**THE DATA**
···

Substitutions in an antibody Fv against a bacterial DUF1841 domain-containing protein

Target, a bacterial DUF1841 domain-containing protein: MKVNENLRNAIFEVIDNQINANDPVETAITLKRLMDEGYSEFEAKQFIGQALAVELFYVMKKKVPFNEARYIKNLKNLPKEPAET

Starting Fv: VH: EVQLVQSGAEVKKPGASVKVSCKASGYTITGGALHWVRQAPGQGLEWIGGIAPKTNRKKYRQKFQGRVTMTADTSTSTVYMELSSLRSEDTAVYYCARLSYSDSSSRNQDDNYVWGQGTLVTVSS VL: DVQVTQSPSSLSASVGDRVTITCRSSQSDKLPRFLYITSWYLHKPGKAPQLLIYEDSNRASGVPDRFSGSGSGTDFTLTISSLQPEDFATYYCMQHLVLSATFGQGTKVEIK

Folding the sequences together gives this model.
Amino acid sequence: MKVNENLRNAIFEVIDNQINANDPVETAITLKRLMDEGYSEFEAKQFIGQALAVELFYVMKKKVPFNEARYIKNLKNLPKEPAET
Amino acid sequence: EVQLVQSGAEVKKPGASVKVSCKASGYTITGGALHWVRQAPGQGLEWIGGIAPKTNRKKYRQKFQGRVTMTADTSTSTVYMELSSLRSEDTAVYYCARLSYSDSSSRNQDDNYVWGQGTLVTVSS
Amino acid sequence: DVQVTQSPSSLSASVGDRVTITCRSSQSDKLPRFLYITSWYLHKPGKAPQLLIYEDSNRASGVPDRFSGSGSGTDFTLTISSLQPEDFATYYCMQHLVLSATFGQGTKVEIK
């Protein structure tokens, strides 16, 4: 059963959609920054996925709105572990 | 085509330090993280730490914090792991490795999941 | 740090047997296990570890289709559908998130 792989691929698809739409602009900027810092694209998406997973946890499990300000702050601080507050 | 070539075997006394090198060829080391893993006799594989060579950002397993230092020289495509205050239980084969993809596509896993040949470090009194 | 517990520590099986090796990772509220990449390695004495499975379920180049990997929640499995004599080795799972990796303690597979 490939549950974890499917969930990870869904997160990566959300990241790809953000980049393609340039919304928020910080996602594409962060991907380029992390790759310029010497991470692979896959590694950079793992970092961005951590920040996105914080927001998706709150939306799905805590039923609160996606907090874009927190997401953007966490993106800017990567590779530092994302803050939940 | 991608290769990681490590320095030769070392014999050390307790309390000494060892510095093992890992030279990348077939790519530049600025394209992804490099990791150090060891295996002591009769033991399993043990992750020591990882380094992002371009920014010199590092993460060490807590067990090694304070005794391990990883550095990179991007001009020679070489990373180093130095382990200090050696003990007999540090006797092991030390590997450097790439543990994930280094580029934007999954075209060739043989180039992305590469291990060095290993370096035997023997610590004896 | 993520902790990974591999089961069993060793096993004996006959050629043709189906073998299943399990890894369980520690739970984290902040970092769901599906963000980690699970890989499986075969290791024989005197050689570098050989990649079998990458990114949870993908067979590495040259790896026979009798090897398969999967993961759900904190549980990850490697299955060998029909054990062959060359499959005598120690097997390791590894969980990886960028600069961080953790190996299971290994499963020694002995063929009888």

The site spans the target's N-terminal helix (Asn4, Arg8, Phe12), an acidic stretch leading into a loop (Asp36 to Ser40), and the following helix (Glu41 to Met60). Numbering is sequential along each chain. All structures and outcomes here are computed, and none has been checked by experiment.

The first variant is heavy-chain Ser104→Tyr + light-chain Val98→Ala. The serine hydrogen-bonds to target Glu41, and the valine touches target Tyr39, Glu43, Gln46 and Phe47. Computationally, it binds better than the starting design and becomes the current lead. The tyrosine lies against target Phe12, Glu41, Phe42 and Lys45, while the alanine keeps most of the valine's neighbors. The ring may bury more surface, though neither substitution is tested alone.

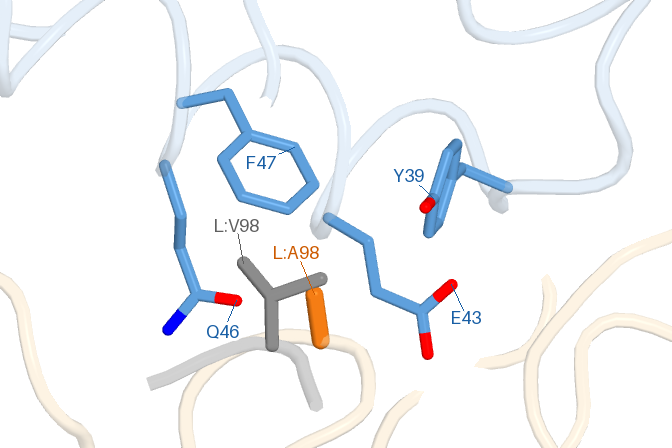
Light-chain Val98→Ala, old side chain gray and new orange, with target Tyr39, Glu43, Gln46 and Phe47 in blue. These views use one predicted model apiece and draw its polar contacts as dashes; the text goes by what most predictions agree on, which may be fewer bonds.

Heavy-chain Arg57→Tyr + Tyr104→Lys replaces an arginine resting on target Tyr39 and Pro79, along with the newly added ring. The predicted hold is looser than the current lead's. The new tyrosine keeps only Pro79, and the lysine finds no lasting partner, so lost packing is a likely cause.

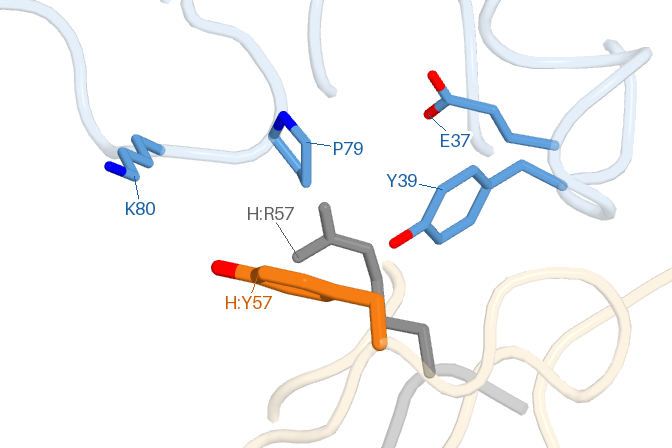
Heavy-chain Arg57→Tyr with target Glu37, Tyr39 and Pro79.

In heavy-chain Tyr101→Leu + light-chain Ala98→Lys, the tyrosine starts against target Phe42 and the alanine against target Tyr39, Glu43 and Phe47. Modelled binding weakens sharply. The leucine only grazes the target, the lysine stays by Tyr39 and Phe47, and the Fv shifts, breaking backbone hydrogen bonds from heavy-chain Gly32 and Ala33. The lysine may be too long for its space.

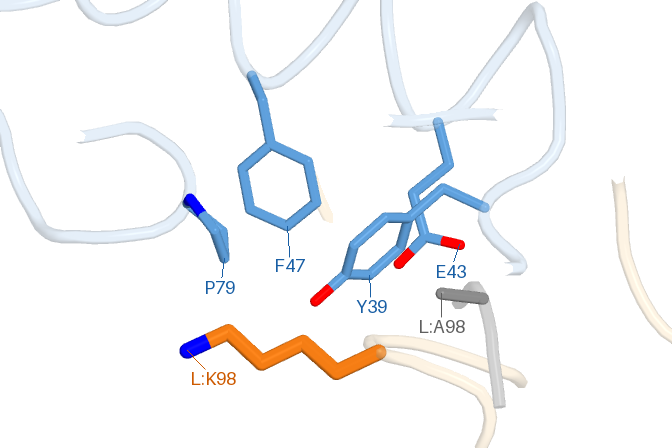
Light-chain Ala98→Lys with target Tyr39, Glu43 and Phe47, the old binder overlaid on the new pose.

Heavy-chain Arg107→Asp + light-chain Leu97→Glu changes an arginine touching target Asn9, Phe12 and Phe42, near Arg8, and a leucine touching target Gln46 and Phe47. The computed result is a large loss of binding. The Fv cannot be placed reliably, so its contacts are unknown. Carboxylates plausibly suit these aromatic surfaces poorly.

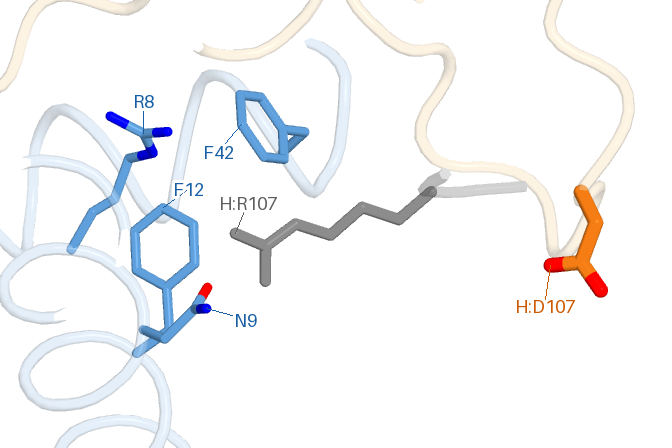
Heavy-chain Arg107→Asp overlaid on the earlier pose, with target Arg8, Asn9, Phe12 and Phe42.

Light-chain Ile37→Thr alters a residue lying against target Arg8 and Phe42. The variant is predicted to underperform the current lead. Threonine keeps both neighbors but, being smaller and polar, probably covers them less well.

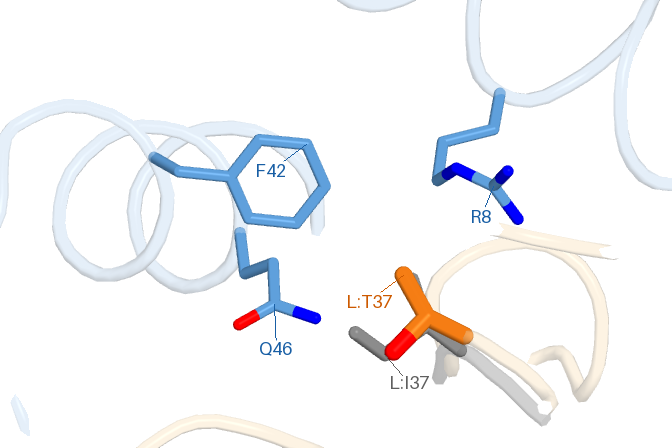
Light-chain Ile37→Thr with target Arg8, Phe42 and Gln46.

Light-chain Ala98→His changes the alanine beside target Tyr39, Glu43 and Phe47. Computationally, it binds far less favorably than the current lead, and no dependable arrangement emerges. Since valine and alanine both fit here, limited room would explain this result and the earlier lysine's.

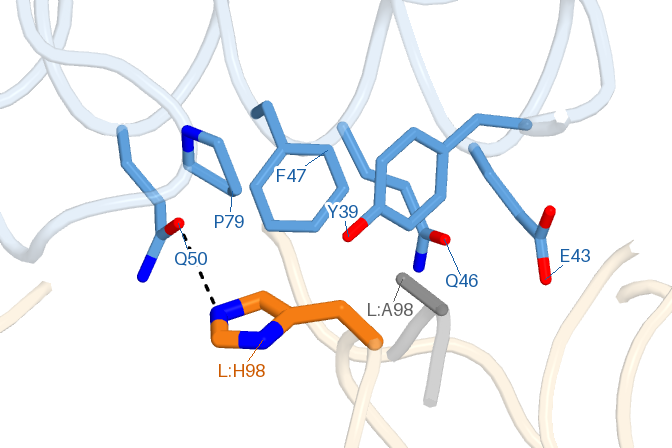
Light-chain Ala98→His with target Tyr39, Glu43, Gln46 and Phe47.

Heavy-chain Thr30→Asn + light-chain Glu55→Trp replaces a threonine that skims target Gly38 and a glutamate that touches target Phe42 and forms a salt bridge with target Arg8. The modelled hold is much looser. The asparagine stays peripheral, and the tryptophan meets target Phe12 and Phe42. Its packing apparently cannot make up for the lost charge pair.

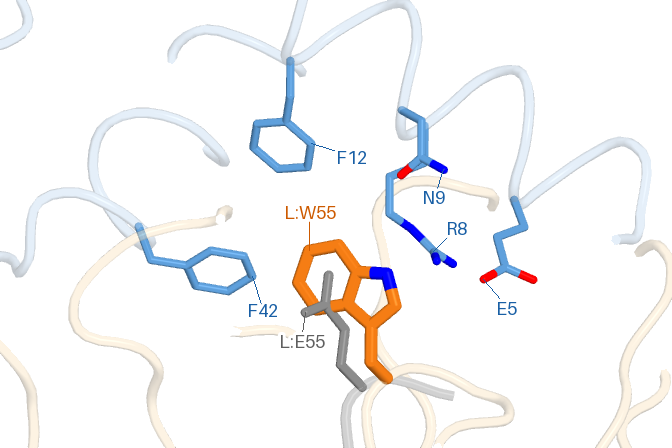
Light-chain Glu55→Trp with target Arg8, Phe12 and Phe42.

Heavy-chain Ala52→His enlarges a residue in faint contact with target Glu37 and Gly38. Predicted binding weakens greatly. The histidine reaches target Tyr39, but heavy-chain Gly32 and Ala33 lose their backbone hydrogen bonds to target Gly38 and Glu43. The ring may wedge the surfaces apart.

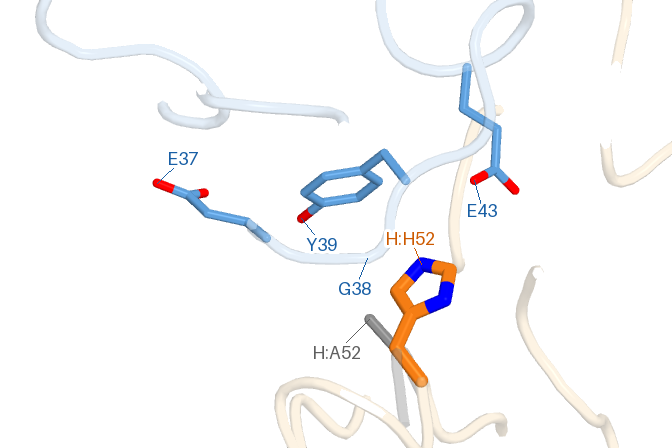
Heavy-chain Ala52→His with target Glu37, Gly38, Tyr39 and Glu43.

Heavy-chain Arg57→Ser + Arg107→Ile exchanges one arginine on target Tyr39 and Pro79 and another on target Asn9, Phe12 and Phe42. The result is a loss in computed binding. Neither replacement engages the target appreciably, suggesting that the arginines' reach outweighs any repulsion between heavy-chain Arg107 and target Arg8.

···

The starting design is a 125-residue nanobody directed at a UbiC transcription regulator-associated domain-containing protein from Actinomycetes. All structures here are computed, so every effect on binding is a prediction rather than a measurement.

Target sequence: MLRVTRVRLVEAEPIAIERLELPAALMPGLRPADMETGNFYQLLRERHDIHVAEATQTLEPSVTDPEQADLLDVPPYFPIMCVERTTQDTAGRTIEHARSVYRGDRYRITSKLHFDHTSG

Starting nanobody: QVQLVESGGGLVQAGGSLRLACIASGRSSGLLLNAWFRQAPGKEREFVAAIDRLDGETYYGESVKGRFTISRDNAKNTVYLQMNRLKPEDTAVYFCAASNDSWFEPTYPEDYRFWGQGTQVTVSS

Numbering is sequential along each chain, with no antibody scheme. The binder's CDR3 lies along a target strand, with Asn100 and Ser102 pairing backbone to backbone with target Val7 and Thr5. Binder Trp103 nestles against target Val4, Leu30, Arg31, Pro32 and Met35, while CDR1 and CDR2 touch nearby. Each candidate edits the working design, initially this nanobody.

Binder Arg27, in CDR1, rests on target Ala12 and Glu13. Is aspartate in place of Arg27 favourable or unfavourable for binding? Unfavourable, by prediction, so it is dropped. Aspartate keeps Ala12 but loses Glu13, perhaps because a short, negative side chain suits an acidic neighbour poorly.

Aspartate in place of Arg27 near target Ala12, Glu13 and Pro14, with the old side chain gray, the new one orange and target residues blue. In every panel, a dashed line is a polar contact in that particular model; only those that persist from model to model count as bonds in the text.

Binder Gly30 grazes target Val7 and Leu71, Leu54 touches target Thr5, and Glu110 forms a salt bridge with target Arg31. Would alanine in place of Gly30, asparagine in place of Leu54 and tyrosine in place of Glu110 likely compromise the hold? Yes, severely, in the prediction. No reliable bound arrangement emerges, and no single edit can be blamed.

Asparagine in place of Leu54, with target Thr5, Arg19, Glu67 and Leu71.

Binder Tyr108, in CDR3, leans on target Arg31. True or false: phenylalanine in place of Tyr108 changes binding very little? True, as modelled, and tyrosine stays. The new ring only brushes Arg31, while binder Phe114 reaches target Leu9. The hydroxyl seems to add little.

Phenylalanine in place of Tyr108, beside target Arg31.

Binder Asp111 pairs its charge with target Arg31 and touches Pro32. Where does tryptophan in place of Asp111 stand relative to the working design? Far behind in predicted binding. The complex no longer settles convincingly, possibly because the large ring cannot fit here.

···

If a line of the entries contains "current", it counts; give the total of such lines and nothing more.

**OUTPUT FOR THIS TASK**
4